*Directions*
Reproduce the entries shown below only from the line with "A lone tryptophan" down to the line with "Co-folded model of", keeping both end lines and copying each one exactly.

┌──

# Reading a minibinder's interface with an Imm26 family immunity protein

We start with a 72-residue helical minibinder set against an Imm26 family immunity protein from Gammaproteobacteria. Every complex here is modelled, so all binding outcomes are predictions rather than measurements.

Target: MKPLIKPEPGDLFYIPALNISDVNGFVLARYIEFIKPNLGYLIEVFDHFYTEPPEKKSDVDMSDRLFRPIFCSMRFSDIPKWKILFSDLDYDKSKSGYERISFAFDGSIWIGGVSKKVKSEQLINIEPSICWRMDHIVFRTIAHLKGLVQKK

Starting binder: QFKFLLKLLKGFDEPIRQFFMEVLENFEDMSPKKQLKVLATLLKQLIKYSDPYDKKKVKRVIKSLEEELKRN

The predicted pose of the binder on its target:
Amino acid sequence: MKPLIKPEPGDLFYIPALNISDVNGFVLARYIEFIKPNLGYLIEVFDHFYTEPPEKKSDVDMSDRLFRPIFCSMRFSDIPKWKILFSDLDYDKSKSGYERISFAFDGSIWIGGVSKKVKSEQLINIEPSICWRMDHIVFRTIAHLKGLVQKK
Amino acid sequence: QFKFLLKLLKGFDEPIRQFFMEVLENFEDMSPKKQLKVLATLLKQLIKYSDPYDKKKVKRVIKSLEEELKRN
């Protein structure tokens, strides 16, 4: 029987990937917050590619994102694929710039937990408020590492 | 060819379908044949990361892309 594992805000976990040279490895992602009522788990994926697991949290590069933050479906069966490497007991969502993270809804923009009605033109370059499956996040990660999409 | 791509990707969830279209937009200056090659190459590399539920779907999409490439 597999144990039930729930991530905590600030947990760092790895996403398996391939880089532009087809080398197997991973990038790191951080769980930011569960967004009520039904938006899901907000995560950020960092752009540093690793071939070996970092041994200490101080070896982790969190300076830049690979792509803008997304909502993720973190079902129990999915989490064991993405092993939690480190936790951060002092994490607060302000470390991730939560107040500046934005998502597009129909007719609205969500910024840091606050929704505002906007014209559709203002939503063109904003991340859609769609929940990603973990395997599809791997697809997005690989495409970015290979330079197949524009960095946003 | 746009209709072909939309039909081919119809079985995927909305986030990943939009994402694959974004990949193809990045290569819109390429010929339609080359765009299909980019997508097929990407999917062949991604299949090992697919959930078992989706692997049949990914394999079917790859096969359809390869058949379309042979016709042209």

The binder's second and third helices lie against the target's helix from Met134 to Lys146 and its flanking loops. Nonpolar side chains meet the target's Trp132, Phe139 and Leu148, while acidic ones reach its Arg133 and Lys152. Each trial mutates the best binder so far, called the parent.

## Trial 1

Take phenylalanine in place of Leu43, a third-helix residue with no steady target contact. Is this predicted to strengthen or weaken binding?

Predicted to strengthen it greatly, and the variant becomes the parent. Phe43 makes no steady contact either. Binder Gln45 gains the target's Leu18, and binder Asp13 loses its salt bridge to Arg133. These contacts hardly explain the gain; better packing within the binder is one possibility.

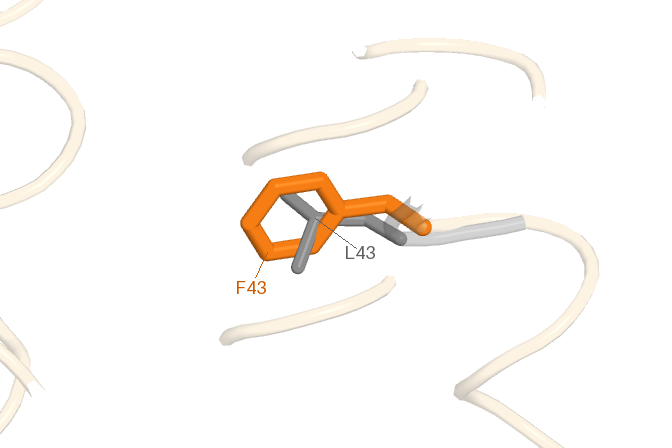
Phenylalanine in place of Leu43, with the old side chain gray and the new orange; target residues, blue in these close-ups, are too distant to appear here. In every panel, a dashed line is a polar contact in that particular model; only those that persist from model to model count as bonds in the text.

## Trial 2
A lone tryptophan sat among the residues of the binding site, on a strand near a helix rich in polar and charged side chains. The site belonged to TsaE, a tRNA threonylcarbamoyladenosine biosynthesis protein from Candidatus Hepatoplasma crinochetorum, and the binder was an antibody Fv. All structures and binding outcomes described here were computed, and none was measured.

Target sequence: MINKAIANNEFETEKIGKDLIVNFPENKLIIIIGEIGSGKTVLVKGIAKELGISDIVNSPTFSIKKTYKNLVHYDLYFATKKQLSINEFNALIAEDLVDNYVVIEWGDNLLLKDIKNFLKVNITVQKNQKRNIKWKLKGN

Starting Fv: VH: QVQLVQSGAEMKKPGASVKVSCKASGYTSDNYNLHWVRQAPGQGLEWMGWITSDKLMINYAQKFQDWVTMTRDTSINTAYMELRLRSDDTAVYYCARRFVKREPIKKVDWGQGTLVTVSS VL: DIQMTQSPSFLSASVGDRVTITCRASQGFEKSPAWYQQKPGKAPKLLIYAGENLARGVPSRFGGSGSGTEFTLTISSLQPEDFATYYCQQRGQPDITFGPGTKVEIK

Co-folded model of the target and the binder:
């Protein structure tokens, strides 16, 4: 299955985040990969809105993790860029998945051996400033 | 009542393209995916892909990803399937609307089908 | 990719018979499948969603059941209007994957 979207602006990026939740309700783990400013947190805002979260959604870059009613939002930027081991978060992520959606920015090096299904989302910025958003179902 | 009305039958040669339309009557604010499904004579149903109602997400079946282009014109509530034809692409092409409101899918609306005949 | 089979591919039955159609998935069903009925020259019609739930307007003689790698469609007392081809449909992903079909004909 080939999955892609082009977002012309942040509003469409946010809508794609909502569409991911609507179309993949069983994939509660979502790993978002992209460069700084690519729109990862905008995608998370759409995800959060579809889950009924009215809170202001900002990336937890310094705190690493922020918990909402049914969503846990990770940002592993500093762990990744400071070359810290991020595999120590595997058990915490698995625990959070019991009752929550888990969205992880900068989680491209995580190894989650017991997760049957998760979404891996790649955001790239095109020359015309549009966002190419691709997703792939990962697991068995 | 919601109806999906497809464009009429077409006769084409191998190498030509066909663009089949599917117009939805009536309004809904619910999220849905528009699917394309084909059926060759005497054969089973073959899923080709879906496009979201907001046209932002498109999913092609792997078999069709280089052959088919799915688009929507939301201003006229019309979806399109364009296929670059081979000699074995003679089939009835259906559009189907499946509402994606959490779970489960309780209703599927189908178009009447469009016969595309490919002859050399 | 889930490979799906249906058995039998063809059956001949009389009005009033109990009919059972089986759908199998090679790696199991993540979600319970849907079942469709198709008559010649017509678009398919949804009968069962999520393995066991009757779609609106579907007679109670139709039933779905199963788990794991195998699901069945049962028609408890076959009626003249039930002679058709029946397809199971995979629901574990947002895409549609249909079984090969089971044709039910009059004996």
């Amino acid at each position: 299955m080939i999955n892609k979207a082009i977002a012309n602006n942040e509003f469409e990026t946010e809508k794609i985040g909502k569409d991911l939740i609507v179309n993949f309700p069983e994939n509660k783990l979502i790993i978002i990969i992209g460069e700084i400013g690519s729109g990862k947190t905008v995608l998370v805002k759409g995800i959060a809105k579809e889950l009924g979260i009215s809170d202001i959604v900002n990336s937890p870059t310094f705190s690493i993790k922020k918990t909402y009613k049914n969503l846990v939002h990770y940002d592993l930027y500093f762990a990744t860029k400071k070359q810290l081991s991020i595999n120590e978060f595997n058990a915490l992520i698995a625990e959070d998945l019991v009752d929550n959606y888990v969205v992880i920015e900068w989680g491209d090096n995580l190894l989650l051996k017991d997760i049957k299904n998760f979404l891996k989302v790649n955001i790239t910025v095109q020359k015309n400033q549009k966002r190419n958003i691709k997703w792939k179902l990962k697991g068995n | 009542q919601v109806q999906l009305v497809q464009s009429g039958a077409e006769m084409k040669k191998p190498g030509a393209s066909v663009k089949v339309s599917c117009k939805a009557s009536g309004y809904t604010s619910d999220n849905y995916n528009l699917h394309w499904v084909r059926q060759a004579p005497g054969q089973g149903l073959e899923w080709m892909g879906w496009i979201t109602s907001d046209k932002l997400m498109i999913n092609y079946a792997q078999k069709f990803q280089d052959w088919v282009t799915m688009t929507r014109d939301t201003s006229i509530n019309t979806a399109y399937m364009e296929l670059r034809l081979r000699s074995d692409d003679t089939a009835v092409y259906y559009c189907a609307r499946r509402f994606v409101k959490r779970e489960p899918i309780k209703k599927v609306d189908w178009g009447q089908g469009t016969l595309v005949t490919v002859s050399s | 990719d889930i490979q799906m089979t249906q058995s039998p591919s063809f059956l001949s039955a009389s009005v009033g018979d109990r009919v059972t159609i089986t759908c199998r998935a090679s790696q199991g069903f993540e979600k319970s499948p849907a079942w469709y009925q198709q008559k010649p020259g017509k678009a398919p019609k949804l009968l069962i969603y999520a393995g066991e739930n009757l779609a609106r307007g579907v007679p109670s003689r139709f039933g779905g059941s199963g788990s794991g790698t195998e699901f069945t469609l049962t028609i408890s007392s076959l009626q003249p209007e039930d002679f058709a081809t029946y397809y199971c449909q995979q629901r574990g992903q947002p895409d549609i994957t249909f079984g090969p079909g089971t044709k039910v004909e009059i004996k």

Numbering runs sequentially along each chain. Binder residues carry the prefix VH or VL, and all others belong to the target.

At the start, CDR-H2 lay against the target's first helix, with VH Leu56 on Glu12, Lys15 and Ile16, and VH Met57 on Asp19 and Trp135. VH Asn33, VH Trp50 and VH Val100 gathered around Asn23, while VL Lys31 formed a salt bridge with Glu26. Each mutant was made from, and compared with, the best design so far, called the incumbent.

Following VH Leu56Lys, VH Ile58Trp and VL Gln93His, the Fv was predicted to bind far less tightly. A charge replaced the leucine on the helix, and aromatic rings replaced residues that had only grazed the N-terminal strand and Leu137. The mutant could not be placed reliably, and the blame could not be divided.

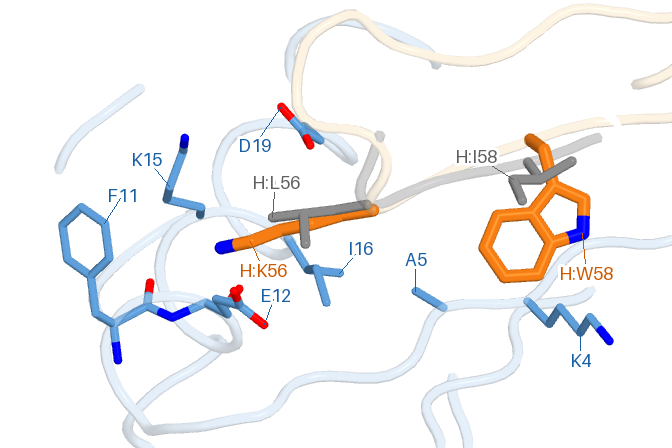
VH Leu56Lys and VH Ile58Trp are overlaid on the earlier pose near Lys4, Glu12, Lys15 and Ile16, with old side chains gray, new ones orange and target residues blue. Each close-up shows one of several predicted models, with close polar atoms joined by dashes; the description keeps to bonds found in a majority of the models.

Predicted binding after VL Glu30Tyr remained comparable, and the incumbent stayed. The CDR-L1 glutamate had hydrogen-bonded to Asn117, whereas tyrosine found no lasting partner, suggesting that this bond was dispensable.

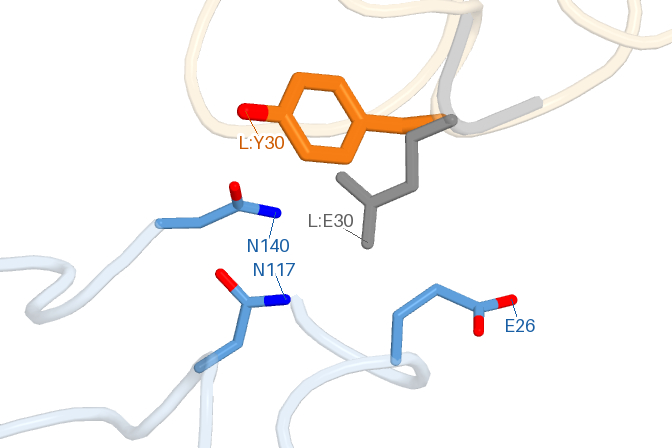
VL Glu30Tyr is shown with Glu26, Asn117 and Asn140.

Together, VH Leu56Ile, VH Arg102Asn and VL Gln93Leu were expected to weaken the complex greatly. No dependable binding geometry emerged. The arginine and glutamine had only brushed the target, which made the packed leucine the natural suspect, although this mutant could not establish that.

└──

*Task output*
A lone tryptophan sat among the residues of the binding site, on a strand near a helix rich in polar and charged side chains. The site belonged to TsaE, a tRNA threonylcarbamoyladenosine biosynthesis protein from Candidatus Hepatoplasma crinochetorum, and the binder was an antibody Fv. All structures and binding outcomes described here were computed, and none was measured.

Target sequence: MINKAIANNEFETEKIGKDLIVNFPENKLIIIIGEIGSGKTVLVKGIAKELGISDIVNSPTFSIKKTYKNLVHYDLYFATKKQLSINEFNALIAEDLVDNYVVIEWGDNLLLKDIKNFLKVNITVQKNQKRNIKWKLKGN

Starting Fv: VH: QVQLVQSGAEMKKPGASVKVSCKASGYTSDNYNLHWVRQAPGQGLEWMGWITSDKLMINYAQKFQDWVTMTRDTSINTAYMELRLRSDDTAVYYCARRFVKREPIKKVDWGQGTLVTVSS VL: DIQMTQSPSFLSASVGDRVTITCRASQGFEKSPAWYQQKPGKAPKLLIYAGENLARGVPSRFGGSGSGTEFTLTISSLQPEDFATYYCQQRGQPDITFGPGTKVEIK

Co-folded model of the target and the binder:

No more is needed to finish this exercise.